We found a great pub called The Phoenix, Aston Villa were on the television, so Jules and Tommy (from the other project teams) and Providence (from Team Rwanda) were happy. There was vegan friendly beer which kept Jhon quiet-ish. Everyone was comfortably chatty by now and we headed off to Cosmo, an all you can eat buffet restaurant in the city centre. As you can imagine most people’s eyes were bigger than their bellies yet this is where Pete’s newly learnt CBT skills came into their own. There I was, halfway through my third plate of all you can eat, facing two big pieces of beef dripping in gravy. I was sweating it out, thinking I couldn’t finish my plate. Then in front of my fellow diners Pete launches into his version of CBT…’How are you feeling? What are you thinking? Do you notice any feelings in your body?

‘I’m feeling quite overwhelmed and clearly I’m a bit hot Pete!’

‘Try and relax’ he says, ‘think about how you can change your thoughts’

The sweats passed and after a few minutes of laughter, the fullness subsided, I finished my beef and gravy and felt ‘back on form, so much so that I went on to have a bowl of Eton Mess for pudding. Great therapy Pete!

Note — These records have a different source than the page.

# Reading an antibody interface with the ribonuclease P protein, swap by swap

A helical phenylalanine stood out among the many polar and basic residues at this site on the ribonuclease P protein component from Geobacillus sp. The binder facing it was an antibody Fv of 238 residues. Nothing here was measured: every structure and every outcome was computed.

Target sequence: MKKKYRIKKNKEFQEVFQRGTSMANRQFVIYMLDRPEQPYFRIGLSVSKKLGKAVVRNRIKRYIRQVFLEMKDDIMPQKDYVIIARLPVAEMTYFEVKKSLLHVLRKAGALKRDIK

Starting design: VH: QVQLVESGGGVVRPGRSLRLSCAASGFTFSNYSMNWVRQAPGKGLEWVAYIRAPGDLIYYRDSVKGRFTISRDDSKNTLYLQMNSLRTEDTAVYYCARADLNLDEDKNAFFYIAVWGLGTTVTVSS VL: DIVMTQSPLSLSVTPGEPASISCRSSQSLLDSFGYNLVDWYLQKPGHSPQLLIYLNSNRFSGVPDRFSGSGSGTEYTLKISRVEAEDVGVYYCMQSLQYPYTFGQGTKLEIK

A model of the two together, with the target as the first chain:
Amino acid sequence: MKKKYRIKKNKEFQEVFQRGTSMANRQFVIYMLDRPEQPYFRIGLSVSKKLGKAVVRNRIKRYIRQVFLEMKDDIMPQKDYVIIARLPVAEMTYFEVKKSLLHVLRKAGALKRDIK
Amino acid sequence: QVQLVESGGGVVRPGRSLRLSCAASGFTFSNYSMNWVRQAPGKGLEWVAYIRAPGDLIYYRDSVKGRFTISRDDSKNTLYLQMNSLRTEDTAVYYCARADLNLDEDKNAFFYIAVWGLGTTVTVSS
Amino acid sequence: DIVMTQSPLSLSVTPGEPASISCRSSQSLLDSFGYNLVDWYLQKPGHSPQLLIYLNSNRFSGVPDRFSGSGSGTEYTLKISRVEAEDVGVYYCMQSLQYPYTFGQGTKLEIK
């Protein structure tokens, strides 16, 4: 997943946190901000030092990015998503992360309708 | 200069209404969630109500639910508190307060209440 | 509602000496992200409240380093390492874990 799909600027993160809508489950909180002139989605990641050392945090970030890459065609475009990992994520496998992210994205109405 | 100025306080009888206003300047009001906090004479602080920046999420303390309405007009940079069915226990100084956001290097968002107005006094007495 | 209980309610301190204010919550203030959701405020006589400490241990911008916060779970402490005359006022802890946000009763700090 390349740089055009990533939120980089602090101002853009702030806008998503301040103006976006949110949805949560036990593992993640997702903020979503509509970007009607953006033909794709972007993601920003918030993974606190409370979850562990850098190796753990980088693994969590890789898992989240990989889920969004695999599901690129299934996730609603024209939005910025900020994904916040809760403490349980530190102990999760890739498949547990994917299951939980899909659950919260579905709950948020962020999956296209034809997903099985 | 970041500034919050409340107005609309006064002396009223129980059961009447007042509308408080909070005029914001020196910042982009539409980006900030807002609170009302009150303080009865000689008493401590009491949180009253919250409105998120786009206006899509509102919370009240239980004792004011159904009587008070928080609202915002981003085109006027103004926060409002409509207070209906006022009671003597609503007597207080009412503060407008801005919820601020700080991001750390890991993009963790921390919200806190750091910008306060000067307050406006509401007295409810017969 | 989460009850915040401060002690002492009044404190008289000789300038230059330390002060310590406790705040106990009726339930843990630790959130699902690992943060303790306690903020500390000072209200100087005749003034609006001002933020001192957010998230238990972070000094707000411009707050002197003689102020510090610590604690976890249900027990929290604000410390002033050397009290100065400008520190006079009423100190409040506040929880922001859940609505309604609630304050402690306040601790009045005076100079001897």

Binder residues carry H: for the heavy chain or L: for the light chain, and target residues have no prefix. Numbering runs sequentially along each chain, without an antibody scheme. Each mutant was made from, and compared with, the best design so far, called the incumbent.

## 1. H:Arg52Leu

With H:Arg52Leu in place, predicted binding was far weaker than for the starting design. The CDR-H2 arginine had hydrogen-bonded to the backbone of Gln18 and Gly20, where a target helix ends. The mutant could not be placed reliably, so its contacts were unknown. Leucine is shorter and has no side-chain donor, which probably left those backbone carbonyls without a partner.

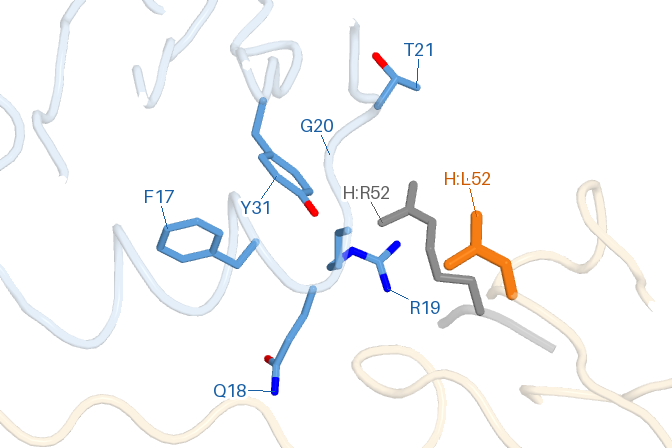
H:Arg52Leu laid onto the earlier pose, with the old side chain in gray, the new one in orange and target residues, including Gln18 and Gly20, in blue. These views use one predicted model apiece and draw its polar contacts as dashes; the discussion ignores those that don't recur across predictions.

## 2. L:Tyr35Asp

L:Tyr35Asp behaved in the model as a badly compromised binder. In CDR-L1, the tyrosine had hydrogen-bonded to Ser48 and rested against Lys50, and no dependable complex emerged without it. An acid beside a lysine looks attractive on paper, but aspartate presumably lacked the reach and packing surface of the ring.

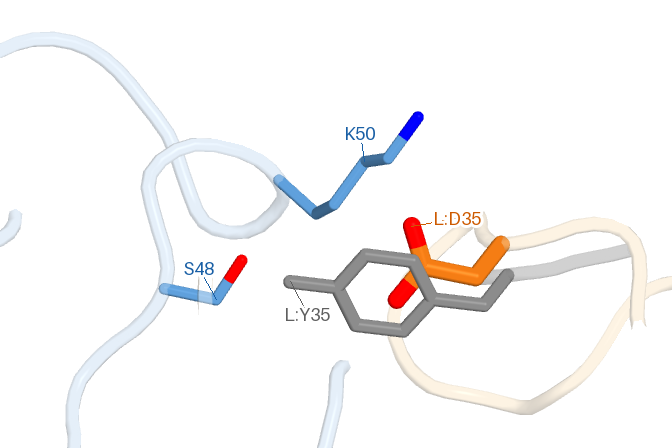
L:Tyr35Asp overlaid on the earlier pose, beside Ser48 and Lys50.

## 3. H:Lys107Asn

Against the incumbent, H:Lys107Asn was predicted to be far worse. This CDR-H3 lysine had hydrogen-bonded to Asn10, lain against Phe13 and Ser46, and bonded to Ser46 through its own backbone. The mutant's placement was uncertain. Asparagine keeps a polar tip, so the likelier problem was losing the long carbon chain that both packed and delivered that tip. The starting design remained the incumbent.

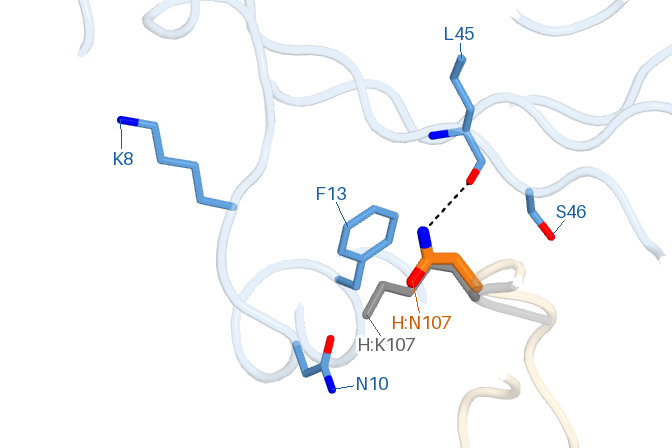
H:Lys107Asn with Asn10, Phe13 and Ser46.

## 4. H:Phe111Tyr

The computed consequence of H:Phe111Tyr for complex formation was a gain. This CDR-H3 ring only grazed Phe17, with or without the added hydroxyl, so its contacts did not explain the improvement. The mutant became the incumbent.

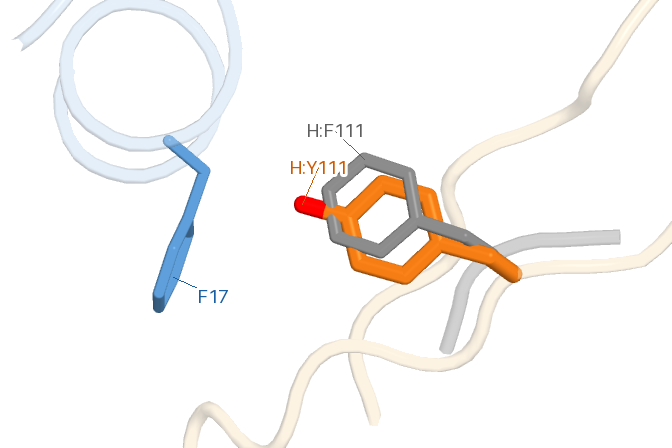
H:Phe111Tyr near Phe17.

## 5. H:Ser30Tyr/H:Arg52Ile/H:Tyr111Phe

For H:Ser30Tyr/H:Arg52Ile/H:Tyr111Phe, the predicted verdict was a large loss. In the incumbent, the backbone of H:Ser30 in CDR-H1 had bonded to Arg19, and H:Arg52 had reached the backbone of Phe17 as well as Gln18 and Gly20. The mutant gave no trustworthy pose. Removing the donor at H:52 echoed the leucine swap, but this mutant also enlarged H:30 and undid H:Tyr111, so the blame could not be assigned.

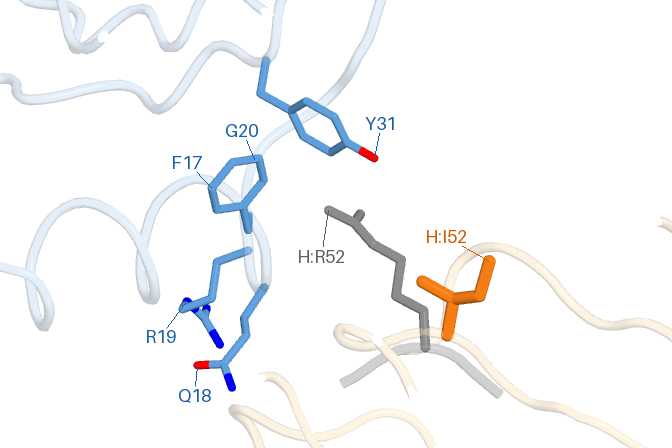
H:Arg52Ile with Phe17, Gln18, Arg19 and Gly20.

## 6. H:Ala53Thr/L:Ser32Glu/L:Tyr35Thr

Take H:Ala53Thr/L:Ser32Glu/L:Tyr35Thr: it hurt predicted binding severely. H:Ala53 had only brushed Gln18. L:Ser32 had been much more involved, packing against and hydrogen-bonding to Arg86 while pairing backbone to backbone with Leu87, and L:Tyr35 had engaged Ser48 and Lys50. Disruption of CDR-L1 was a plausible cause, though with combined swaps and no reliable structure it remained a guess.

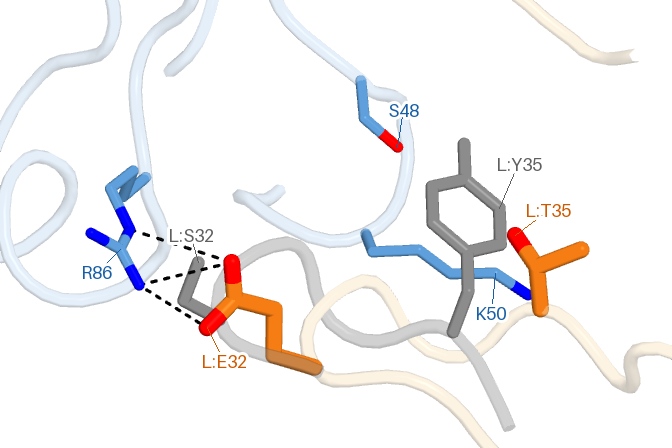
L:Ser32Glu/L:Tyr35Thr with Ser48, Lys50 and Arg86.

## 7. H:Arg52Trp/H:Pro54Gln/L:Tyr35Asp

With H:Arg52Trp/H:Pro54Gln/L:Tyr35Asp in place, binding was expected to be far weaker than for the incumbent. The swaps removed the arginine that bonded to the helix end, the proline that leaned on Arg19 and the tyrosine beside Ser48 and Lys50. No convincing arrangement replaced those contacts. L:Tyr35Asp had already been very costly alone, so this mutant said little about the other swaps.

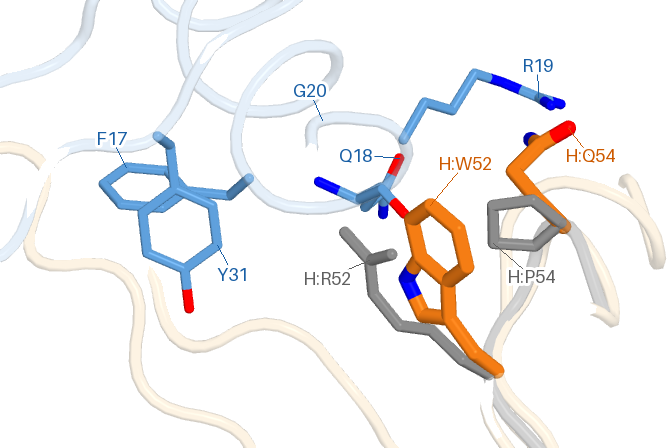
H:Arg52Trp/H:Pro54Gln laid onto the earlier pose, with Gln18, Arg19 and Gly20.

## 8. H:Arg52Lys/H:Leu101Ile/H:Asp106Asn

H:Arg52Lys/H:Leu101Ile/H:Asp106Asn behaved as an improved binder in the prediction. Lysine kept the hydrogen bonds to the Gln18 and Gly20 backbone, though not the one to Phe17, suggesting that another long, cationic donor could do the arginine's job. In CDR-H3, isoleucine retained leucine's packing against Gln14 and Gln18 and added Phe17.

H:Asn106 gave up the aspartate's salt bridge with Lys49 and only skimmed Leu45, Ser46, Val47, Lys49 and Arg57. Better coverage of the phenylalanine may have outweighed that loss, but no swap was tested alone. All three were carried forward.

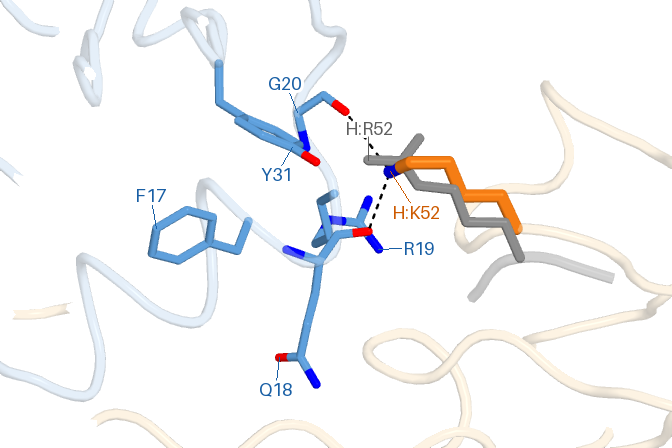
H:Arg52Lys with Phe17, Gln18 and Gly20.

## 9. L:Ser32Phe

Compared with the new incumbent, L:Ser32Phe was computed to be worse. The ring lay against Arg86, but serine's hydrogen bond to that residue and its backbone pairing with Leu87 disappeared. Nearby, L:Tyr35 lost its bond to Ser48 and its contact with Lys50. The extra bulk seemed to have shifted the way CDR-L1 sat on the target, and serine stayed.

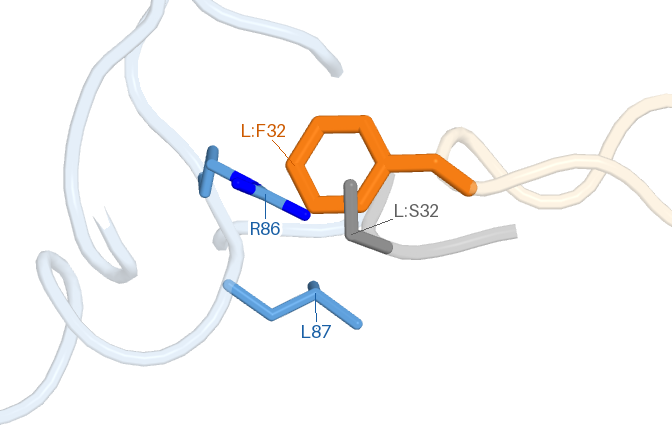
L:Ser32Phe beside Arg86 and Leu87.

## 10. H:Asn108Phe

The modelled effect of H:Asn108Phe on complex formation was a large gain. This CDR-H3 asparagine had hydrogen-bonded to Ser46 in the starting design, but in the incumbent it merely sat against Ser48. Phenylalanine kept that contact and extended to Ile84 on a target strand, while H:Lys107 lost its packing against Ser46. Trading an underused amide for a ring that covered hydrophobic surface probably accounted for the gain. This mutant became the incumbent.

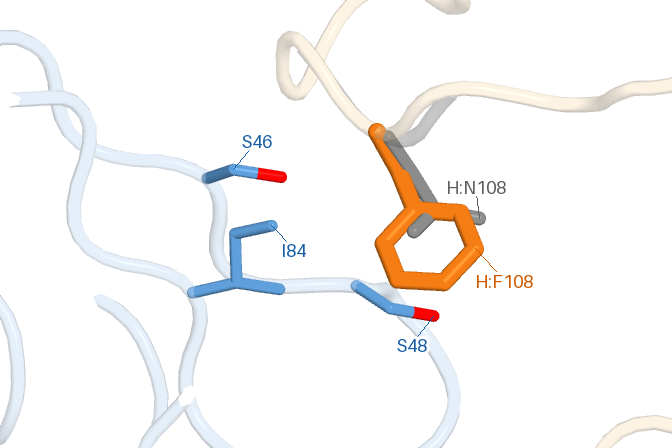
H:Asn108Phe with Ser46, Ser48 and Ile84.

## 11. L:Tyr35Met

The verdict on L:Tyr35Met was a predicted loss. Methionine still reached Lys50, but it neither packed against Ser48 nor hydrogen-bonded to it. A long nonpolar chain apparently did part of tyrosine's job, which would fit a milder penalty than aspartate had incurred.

Once we had all eaten our body weight in sushi, chinese, indian, pizza and pudding, we headed back to The Phoenix, happy in the news it was open till 3am! Some of the ‘more experienced CWBers’ also showed themselves to be well trained in drinking and chatting and for us newbies this provided a great time to hear some more stories.

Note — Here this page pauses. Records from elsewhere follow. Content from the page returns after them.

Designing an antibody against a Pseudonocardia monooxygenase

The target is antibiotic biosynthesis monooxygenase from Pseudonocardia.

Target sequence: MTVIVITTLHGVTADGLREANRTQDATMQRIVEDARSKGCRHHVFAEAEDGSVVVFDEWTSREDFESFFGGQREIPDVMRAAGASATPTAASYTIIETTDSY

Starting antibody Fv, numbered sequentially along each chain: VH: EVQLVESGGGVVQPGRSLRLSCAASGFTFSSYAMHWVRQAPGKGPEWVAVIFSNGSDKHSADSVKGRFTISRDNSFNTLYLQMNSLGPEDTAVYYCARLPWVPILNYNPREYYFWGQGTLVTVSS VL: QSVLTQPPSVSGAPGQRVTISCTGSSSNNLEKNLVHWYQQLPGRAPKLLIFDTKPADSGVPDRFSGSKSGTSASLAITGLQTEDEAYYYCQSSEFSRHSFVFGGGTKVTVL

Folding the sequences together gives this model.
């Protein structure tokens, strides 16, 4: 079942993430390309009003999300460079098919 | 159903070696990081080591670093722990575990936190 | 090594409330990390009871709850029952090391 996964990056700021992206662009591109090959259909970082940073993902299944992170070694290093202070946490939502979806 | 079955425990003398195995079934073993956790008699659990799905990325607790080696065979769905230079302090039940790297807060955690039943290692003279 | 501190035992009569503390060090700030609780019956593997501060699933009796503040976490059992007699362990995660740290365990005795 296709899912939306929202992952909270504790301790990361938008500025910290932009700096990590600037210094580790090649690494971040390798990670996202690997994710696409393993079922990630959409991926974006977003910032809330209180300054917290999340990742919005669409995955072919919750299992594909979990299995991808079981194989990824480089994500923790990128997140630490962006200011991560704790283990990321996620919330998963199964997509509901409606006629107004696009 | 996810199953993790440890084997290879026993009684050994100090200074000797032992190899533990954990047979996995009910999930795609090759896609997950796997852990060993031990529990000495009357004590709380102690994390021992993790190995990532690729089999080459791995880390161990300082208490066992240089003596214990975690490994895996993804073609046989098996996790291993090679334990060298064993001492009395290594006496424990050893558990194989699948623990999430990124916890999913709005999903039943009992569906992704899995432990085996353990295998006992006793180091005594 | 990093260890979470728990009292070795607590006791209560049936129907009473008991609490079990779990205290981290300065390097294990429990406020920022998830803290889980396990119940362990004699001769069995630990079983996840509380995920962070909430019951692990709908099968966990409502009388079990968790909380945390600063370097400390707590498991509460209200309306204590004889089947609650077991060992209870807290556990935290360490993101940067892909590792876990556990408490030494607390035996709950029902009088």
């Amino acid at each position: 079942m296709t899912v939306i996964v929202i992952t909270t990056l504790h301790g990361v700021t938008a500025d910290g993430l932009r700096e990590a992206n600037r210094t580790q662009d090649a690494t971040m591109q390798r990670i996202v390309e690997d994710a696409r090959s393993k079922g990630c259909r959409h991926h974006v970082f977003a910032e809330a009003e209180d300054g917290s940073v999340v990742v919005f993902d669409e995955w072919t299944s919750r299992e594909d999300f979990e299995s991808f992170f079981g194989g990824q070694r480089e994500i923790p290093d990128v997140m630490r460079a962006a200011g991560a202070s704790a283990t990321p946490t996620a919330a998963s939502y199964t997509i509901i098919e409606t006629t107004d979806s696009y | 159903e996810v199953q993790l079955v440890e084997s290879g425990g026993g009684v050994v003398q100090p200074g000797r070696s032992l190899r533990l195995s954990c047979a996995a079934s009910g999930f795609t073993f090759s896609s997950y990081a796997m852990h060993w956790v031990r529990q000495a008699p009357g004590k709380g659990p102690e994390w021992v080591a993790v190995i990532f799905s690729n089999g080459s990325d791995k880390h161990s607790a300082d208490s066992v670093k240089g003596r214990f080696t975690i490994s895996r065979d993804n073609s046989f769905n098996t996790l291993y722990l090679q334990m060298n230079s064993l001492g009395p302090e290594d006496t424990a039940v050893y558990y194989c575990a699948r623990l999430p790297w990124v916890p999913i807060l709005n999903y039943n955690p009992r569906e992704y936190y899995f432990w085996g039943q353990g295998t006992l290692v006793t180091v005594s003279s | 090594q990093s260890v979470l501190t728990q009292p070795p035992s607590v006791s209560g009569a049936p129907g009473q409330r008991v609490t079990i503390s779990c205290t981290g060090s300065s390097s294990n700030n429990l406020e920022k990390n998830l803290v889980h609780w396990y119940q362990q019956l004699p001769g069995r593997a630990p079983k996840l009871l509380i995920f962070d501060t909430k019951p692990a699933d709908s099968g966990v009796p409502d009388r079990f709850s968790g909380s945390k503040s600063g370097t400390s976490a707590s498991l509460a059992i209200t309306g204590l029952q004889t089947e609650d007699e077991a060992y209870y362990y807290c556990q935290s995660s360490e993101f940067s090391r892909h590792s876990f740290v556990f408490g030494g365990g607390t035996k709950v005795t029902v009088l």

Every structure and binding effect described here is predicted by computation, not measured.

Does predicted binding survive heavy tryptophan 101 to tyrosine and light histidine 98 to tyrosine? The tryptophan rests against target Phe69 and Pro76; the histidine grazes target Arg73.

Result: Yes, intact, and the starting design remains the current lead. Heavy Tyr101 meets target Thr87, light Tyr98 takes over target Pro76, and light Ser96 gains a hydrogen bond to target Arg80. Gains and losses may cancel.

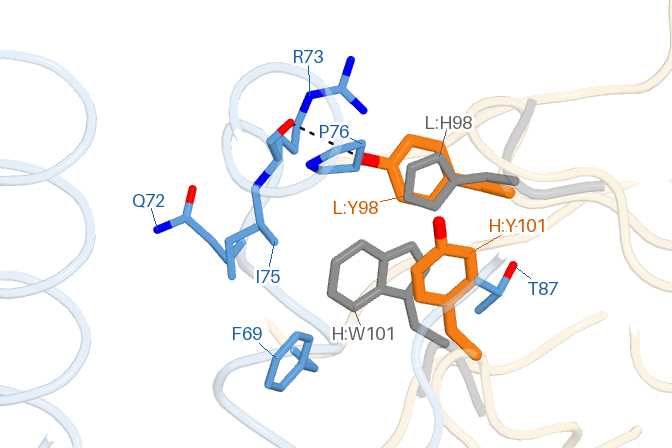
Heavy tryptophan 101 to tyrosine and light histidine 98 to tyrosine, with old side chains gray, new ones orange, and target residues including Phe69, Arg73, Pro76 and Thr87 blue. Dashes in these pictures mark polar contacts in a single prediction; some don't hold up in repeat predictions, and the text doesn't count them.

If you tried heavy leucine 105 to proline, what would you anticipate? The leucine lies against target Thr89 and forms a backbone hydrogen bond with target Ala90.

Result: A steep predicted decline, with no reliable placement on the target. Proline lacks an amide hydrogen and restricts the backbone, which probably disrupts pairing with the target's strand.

Throughout the day there had been another theme which sadly continued through Sunday. Carl would come to the end of delivering a section of training and move the group onto the next task, only to be interrupted by Lee who would remind him that the running order was as written down, not as was in Carl’s head! Pete and myself decided we would ease any potential embarrassment by nominating Carl as ‘Tutor of the Day’. The award comprised of a shot of Knob Creek. Carl didn’t seem to enjoy his prize, but accepted it nonetheless!

Day 2

Needless to say Pete and I were a little worse for wear, but we still made breakfast and still managed to turn up on time for training. The theme for the day was for each team to design and deliver a 30 minute mock training session for the other groups. This exercise really highlighted how far people had come on in terms of confidence. People who had previous been nervous were now delivering coaching with confidence. Providence from our team showed how far she had come, and completed the ‘wrap up’ for our session faultlessly. From the initially shy and quiet person I met a day ago, she was now delivering the HIV message perfectly and with a real calm confidence, it was great to for us all to see.

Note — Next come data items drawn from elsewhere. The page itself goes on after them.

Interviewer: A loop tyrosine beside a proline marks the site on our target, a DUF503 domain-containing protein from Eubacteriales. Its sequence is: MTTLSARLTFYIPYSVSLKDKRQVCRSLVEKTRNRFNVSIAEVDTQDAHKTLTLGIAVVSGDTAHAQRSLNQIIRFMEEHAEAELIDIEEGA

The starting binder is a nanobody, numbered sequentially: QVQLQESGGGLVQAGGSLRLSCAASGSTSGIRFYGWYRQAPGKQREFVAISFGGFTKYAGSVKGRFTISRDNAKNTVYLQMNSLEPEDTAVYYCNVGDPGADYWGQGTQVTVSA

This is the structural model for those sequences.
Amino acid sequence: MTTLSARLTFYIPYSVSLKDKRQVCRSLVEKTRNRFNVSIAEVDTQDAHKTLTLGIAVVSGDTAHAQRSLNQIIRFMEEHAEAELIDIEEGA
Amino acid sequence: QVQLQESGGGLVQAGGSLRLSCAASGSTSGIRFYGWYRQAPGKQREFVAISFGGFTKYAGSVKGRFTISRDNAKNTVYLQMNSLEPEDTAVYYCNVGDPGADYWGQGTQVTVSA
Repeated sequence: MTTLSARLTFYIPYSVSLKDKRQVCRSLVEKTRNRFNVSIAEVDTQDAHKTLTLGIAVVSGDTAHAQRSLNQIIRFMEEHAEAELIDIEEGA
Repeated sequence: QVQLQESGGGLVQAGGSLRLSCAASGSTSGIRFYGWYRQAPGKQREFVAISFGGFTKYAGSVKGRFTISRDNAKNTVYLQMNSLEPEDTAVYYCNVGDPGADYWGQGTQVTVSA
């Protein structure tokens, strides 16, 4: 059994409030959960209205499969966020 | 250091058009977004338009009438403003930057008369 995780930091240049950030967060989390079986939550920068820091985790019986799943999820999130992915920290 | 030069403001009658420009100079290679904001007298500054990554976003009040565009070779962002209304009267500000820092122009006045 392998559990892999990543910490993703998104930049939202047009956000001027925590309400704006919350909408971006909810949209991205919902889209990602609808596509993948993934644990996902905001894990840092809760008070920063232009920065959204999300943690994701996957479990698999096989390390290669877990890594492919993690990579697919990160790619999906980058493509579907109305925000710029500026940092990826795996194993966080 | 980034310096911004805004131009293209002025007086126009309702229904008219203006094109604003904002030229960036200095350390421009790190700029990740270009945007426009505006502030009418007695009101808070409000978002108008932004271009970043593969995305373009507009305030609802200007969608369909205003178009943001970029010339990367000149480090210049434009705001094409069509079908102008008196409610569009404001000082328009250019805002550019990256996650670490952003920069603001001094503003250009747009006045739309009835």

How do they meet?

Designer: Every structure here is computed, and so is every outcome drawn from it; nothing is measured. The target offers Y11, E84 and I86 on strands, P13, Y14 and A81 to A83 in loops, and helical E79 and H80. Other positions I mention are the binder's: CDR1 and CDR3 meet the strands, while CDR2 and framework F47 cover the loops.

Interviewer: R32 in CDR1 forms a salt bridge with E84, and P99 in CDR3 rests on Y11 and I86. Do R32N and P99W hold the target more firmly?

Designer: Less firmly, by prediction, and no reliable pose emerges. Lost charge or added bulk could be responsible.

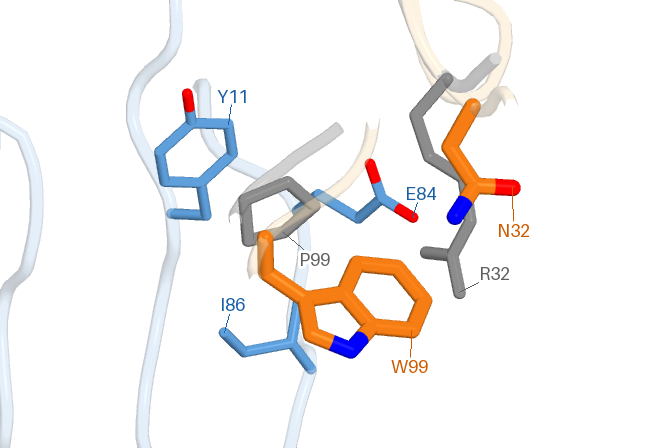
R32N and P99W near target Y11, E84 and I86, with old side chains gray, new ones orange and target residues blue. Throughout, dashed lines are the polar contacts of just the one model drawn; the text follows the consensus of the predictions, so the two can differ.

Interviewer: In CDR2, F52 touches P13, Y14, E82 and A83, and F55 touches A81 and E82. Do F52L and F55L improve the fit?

After lunch we got ready for The Inter-Project Challenge Competition – three teams, three training exercises, to win points, for one team to be crowned the Ultimate Champions. The competition was fierce, we bowled accurately, batted tactically and ran and caught like cricketers possessed. It all came down to the big announcement, ‘Team Uganda’ were confirmed in third place, it was either Team Rwanda or Team Kenganda who would take the spoils.

One team had scored 103 points the other 118… and much to our delight Team Rwanda were crowned champions. Naturally we didn’t let the other teams forget it for the rest of the day!

Some of the stories and pictures that were delivered from the previous trips were truly moving. You could feel the joy on the kids’ faces just by sitting in the room. The overriding thing for me was the team bonding and the boosts in confidence. From the first half an hour, with eight strangers sitting quietly round a table, we developed into a group of well drilled ‘coaches’ delivering HIV messages while teaching cricketing skills. I came away from the weekend with a whole host of new friends, a lot more knowledge, a boost in confidence and a warm heart. Roll on October 13th when we meet again at Gatwick Airport!